## Task details
Every line of the records below that has the word "lies" should be copied.

## The records

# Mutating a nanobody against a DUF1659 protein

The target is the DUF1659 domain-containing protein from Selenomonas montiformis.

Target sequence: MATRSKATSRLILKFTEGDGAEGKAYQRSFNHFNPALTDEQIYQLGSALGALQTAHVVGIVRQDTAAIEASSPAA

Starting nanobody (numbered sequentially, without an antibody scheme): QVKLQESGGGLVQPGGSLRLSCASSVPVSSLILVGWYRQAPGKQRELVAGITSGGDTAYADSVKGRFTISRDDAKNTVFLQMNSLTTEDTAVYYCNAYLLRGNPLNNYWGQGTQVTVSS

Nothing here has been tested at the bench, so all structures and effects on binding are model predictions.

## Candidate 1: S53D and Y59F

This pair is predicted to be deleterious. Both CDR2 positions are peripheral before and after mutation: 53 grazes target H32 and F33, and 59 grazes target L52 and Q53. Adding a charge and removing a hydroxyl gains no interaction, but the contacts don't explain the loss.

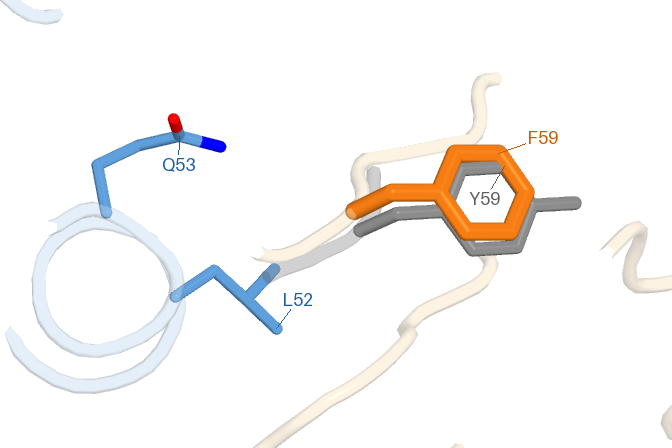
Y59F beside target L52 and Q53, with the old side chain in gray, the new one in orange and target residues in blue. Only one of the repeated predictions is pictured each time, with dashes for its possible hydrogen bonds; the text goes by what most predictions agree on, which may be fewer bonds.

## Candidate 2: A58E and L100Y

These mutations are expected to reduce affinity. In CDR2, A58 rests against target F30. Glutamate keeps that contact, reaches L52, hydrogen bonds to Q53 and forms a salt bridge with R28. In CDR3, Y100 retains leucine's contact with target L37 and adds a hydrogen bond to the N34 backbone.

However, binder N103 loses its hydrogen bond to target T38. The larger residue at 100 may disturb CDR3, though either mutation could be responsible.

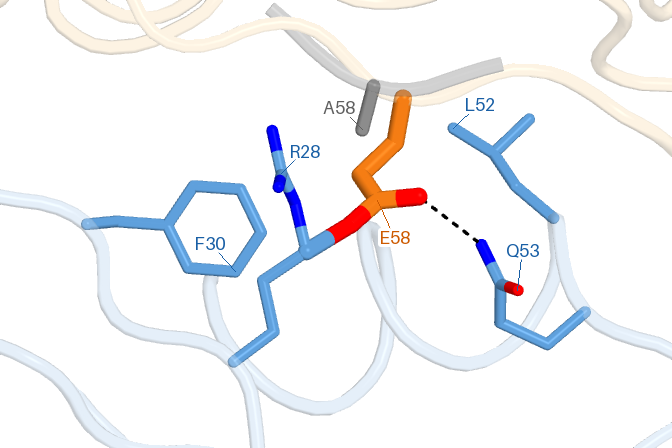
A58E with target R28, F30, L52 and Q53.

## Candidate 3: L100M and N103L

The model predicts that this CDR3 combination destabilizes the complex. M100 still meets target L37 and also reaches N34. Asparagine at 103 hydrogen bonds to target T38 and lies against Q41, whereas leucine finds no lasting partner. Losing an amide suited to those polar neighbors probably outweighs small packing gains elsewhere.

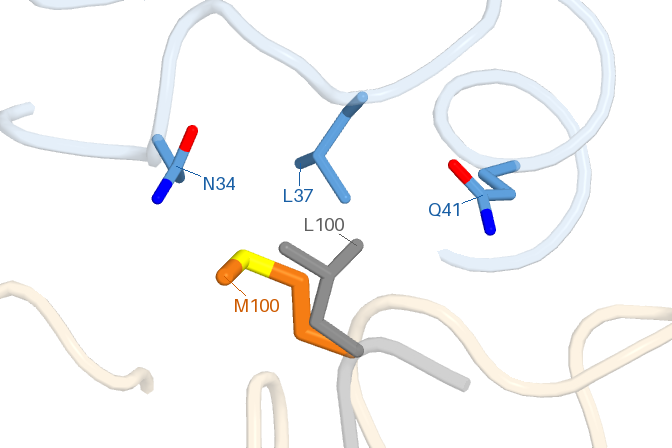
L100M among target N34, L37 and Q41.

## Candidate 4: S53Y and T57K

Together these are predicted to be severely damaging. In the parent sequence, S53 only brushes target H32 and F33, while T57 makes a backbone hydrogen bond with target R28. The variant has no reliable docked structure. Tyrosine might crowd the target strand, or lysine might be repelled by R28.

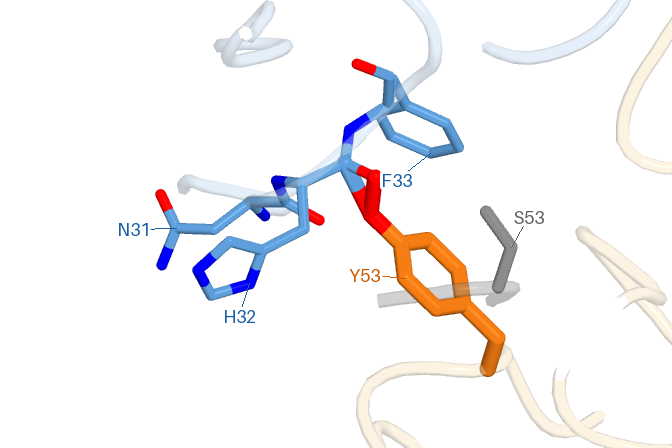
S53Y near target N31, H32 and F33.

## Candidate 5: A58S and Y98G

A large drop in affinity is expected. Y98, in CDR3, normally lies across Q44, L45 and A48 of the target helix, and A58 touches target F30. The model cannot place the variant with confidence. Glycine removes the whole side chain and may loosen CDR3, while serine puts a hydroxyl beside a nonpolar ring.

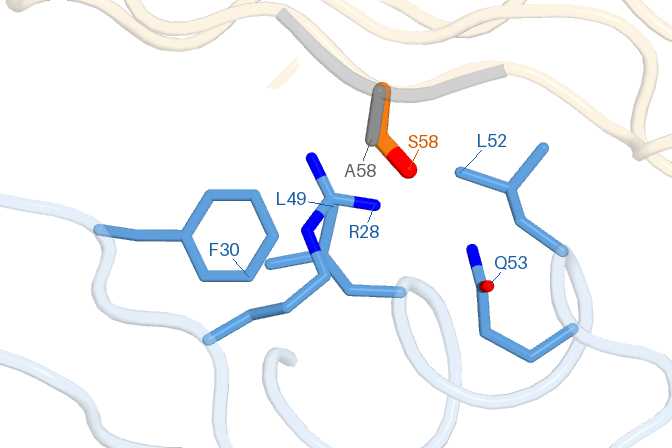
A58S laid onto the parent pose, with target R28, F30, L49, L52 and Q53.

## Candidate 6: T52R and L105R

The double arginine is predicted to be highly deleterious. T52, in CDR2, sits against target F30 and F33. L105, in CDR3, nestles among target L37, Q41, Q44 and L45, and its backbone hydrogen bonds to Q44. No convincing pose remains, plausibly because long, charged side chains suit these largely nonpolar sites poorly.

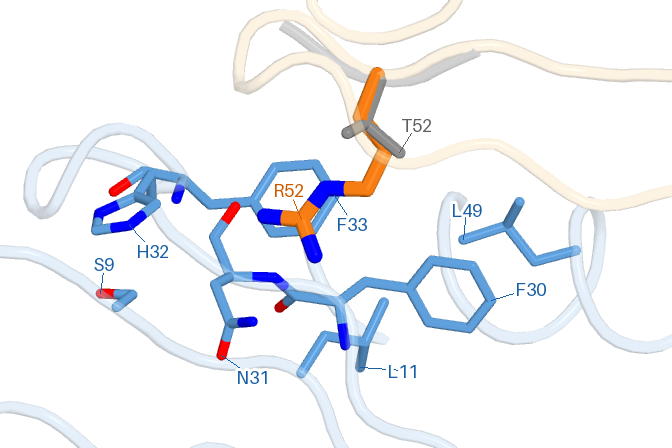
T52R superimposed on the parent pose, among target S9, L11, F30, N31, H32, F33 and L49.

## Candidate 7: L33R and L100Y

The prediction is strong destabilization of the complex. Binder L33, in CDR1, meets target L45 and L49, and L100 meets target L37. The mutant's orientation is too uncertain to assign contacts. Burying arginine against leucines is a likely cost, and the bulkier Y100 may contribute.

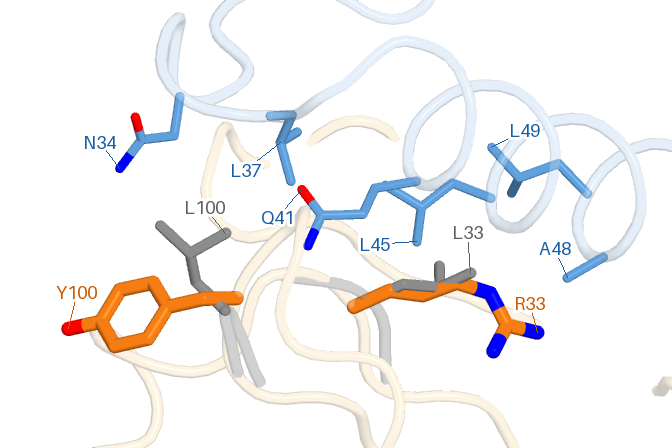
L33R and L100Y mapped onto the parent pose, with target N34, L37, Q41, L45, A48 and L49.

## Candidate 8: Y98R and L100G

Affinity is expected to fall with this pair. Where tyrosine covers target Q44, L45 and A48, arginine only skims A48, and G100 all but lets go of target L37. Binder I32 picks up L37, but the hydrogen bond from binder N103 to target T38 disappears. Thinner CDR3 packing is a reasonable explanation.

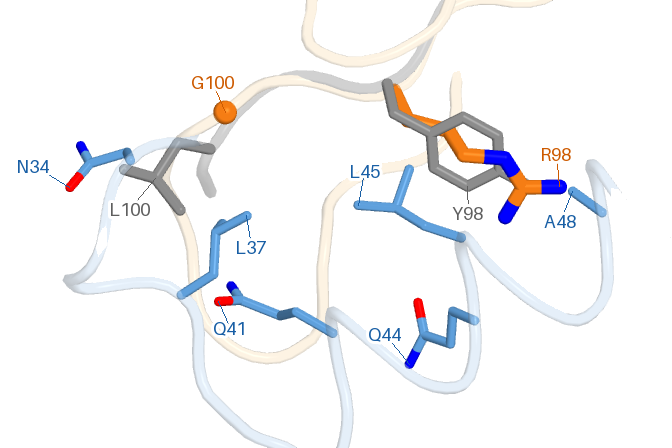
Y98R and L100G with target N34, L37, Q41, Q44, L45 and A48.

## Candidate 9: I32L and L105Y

## Written reply
The model predicts that this CDR3 combination destabilizes the complex. M100 still meets target L37 and also reaches N34. Asparagine at 103 hydrogen bonds to target T38 and lies against Q41, whereas leucine finds no lasting partner. Losing an amide suited to those polar neighbors probably outweighs small packing gains elsewhere.
A large drop in affinity is expected. Y98, in CDR3, normally lies across Q44, L45 and A48 of the target helix, and A58 touches target F30. The model cannot place the variant with confidence. Glycine removes the whole side chain and may loosen CDR3, while serine puts a hydroxyl beside a nonpolar ring.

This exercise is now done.